Une partie de la réponse à cette question nous est donnée au troisième chapitre. Un peu à la manière du généalogiste, les documents ministériels et gouvernementaux des vingt-cinq dernières années – période à l’intérieur de laquelle s’affirmera et se précisera la volonté ministérielle d’impliquer les personnes utilisatrices de services dans la gouvernance des services de santé mentale – sont finement décrits et analysés en vue de relever comment la pensée autour de la participation publique s’est transformée et a évolué.
Le quatrième chapitre, plus factuel, rend compte de la manière dont les personnes utilisatrices se sont organisées pour répondre aux exercices de gouvernance des services de santé mentale depuis la publication du dernier Plan d’action en santé mentale : la force des liens 2005-2010 (PASM) (MSSS, 2005). Le PASM a en effet corroboré la volonté ministérielle d’impliquer les personnes utilisatrices dans la gestion des services de santé, qui s’était affirmée et précisée au fil des vingt-cinq dernières années. On y traite de plusieurs questions : Quelles représentations les personnes utilisatrices ont-elles du rôle qu’elles doivent jouer dans les lieux de participation ? Qui participe et où participent-elles ? Au nom de qui prennent-elles la parole et pour dire quoi ? Quel soutien reçoivent-elles ? Considèrent-elles que leur contribution est reconnue et, enfin, quels sont les facteurs qui influencent positivement ou négativement leur participation ?
Le cinquième chapitre s’intéresse à l’enjeu de la parole collective des personnes utilisatrices de services. En analysant l’expérience plus spécifique des Rencontres régionales implantées dans huit régions du Québec par l’Association des groupes d’intervention et de défense des droits en santé mentale du Québec (AGIDD-SMQ), ce chapitre examine les efforts consentis pour construire cette parole, mais aussi les écueils qui en découlent.
Le sixième chapitre nous situe pour sa part dans un tout autre registre, en dégageant la manière dont la participation publique s’inscrit dans le parcours de vie des individus, ici les représentants des personnes utilisatrices de services.
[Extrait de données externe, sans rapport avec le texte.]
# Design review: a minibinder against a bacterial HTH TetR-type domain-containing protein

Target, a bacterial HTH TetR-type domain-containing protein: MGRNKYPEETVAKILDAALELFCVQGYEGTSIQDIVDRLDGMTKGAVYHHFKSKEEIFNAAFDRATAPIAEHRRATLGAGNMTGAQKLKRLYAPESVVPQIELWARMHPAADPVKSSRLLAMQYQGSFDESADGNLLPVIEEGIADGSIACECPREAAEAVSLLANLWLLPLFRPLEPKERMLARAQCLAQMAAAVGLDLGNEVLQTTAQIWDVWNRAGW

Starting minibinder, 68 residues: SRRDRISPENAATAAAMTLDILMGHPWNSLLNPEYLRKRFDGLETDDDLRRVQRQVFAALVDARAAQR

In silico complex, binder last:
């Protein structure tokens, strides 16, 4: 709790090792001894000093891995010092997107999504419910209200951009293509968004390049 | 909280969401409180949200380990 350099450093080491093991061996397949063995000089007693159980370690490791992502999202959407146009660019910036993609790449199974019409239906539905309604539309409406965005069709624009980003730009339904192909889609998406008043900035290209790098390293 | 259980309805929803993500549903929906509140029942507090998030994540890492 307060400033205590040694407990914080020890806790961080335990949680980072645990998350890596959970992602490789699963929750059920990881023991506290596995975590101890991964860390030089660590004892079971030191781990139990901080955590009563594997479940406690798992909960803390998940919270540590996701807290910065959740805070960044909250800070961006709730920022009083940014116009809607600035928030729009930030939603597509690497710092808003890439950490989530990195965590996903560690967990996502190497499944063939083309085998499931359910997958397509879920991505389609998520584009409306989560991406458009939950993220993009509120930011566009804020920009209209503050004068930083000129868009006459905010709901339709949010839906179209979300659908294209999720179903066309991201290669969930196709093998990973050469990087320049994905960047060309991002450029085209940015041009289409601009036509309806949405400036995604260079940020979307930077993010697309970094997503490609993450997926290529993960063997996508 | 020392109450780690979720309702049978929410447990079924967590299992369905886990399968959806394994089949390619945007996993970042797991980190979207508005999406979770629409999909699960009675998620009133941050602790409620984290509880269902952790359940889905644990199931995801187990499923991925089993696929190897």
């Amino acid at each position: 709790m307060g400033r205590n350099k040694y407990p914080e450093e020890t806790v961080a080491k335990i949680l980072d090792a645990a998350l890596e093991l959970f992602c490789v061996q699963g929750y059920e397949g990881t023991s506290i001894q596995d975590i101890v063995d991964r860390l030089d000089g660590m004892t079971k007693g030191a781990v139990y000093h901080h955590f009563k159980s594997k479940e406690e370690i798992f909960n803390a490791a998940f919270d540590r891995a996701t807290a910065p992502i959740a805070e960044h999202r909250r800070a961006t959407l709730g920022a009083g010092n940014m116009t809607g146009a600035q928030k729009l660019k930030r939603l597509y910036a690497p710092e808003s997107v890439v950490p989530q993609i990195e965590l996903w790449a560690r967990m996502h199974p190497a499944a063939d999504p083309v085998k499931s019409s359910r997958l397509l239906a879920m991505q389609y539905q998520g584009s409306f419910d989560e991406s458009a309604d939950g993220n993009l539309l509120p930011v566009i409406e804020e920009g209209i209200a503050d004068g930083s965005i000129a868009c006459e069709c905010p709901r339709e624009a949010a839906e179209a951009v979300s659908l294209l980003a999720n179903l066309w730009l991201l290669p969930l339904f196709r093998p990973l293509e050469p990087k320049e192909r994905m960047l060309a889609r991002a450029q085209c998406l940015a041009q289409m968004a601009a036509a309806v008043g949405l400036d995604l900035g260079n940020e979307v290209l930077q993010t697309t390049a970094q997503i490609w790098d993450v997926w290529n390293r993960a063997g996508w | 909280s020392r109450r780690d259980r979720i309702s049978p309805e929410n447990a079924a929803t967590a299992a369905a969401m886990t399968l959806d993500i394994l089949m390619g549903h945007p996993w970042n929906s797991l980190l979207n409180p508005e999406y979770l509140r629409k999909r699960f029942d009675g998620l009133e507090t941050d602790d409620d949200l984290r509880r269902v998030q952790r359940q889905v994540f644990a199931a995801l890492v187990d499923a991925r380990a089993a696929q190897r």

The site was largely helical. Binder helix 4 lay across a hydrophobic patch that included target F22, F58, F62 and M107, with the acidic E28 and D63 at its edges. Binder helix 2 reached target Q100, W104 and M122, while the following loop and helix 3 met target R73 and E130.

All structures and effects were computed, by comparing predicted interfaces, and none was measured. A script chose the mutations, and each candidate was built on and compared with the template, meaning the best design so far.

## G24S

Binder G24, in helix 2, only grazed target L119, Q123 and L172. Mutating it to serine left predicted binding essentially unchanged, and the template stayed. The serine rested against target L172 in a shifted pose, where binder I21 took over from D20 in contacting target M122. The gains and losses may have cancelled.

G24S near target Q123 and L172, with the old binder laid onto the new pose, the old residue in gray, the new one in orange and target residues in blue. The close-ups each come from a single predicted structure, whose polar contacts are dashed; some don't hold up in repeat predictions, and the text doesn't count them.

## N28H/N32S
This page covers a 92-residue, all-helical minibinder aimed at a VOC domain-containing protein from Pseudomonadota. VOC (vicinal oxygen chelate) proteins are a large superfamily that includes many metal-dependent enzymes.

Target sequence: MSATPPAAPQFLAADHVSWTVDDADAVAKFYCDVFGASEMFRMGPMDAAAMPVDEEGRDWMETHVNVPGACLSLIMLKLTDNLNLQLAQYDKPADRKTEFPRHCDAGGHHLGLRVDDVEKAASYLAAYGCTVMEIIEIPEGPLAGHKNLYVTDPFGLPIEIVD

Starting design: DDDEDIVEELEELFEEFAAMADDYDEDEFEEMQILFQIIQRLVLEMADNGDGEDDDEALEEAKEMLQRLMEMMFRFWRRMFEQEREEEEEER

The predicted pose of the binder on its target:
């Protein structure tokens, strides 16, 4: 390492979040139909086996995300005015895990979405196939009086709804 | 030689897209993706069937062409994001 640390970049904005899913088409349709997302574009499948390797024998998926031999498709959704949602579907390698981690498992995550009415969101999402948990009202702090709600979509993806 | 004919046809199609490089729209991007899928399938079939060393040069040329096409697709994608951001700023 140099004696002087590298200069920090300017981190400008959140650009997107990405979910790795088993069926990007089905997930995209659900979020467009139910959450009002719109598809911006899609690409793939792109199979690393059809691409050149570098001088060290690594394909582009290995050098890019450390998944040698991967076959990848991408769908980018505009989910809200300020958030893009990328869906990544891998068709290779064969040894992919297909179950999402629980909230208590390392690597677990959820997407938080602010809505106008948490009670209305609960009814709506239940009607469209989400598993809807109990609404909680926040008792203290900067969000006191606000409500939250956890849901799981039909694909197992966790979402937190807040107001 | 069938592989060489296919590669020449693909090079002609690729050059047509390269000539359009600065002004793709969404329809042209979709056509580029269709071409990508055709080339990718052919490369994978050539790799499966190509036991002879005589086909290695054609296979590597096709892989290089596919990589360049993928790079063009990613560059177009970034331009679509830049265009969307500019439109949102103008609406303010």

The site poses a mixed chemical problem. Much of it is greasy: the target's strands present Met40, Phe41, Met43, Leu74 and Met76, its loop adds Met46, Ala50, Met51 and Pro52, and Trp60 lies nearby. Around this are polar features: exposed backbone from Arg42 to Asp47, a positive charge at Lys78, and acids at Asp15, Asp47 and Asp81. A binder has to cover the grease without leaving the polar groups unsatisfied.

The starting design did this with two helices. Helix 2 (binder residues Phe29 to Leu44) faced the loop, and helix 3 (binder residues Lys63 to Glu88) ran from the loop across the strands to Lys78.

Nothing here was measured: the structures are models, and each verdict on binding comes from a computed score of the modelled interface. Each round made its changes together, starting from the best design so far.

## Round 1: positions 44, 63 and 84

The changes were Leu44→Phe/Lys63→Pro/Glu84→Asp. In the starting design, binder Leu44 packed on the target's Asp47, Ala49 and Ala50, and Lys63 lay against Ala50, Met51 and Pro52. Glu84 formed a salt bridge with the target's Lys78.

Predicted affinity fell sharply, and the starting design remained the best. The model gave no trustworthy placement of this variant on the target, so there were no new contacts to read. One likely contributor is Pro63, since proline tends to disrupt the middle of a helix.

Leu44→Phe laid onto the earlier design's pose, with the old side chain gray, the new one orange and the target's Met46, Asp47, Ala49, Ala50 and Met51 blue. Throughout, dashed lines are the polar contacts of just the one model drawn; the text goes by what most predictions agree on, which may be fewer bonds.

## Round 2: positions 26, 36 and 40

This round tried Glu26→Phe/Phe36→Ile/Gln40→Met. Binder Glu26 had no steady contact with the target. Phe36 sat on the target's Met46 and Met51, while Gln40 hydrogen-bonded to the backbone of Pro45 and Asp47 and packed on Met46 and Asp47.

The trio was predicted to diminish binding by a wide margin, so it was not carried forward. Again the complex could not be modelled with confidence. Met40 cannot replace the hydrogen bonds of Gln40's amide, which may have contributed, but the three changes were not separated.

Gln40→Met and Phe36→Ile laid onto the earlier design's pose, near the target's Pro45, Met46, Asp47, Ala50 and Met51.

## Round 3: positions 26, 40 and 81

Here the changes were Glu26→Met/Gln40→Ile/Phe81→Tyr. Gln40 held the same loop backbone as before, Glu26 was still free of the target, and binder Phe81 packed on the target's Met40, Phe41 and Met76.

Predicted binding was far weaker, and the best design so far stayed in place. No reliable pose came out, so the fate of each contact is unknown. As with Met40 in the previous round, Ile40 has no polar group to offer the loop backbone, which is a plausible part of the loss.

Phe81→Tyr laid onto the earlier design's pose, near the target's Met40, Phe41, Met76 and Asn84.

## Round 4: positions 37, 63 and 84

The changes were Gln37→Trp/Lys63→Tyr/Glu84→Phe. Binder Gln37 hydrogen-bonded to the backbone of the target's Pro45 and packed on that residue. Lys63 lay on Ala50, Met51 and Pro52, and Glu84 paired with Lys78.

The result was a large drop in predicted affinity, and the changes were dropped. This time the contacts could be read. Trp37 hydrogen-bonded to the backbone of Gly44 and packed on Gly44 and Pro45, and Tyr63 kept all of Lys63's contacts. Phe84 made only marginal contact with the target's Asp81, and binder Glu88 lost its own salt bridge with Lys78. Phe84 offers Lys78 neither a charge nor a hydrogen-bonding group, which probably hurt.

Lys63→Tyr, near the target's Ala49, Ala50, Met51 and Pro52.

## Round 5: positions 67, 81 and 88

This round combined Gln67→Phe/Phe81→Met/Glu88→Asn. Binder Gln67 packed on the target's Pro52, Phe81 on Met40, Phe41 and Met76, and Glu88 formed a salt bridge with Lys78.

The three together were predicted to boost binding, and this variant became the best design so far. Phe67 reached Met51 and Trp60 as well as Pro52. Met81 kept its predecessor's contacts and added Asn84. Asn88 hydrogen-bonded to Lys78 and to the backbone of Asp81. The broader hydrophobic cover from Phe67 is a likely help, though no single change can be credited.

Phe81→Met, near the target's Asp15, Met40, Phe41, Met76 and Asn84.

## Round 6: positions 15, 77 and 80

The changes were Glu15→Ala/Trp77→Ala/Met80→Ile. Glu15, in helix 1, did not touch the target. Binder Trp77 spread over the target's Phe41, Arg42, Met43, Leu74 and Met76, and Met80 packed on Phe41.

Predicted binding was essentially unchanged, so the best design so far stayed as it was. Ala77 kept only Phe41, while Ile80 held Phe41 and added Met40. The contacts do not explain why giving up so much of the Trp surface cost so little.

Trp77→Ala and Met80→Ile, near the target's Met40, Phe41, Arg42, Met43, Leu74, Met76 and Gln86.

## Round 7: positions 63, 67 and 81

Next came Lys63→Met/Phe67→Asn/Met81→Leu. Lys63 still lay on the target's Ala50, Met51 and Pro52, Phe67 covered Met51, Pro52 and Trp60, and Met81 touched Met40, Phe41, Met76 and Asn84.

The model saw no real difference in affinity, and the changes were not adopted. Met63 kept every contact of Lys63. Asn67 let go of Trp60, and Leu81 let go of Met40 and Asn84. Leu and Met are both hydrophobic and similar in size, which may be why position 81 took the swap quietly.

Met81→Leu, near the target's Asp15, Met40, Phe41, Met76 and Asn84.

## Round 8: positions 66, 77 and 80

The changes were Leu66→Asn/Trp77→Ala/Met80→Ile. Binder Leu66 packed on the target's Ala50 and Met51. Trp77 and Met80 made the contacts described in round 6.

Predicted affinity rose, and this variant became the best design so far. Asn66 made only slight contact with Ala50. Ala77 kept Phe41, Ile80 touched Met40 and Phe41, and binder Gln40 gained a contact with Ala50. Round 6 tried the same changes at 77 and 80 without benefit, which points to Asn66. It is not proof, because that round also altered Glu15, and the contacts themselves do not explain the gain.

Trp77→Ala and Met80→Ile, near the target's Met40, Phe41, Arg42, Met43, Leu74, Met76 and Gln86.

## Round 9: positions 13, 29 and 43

On y traite de la perception que ces derniers ont de leur rôle, de l’appréciation qu’ils ont de cette expérience et, enfin, de la contribution que cette dernière a sur leur émancipation personnelle.
Le dernier chapitre, soit le chapitre 7, se présente comme une ouverture sociologique sur la question de la participation publique, interrogeant les enjeux démocratiques qu’elle pose à la société québécoise. Se dessine alors un commentaire critique sur l’exercice de la participation publique des personnes utilisatrices de services suite à l’implantation, en 2005, du PASM. La réflexion porte plus spécifiquement sur l’apport de la participation au renouvellement démocratique de l’action gouvernementale en matière de planification et d’organisation des services sociaux et de santé.
Michèle Clément
Yves Lecomte
Bibliographie
Bédard, D., Lazure, D. et C. A. Roberts (1962). Rapport de la Commission d’étude sur les hôpitaux psychiatriques (rapport Bédard). Québec : Gouvernement du Québec.
Boudreau, F. (1984). De l’asile à la santé mentale. Montréal : Éditions Saint-Martin.
MSSS. (2005). Plan d’action en santé mentale. La force des liens. 2005-2010 (2-550- 44549-X et 2-550-44367-5). Québec : Gouvernement du Québec. http://publications.msss.gouv.qc.ca/acrobat/f/documentation/2005/05-914-01.pdf.
Pagé, J.-C. (1961). Les fous crient au secours. Montréal : les Éditions du Jour.
Wallot, H. (1998). La danse autour du fou. Survol de l’histoire organisationnelle de la prise en charge de la folie au Québec depuis les origines jusqu’à nos jours. Beauport : Publications MNH.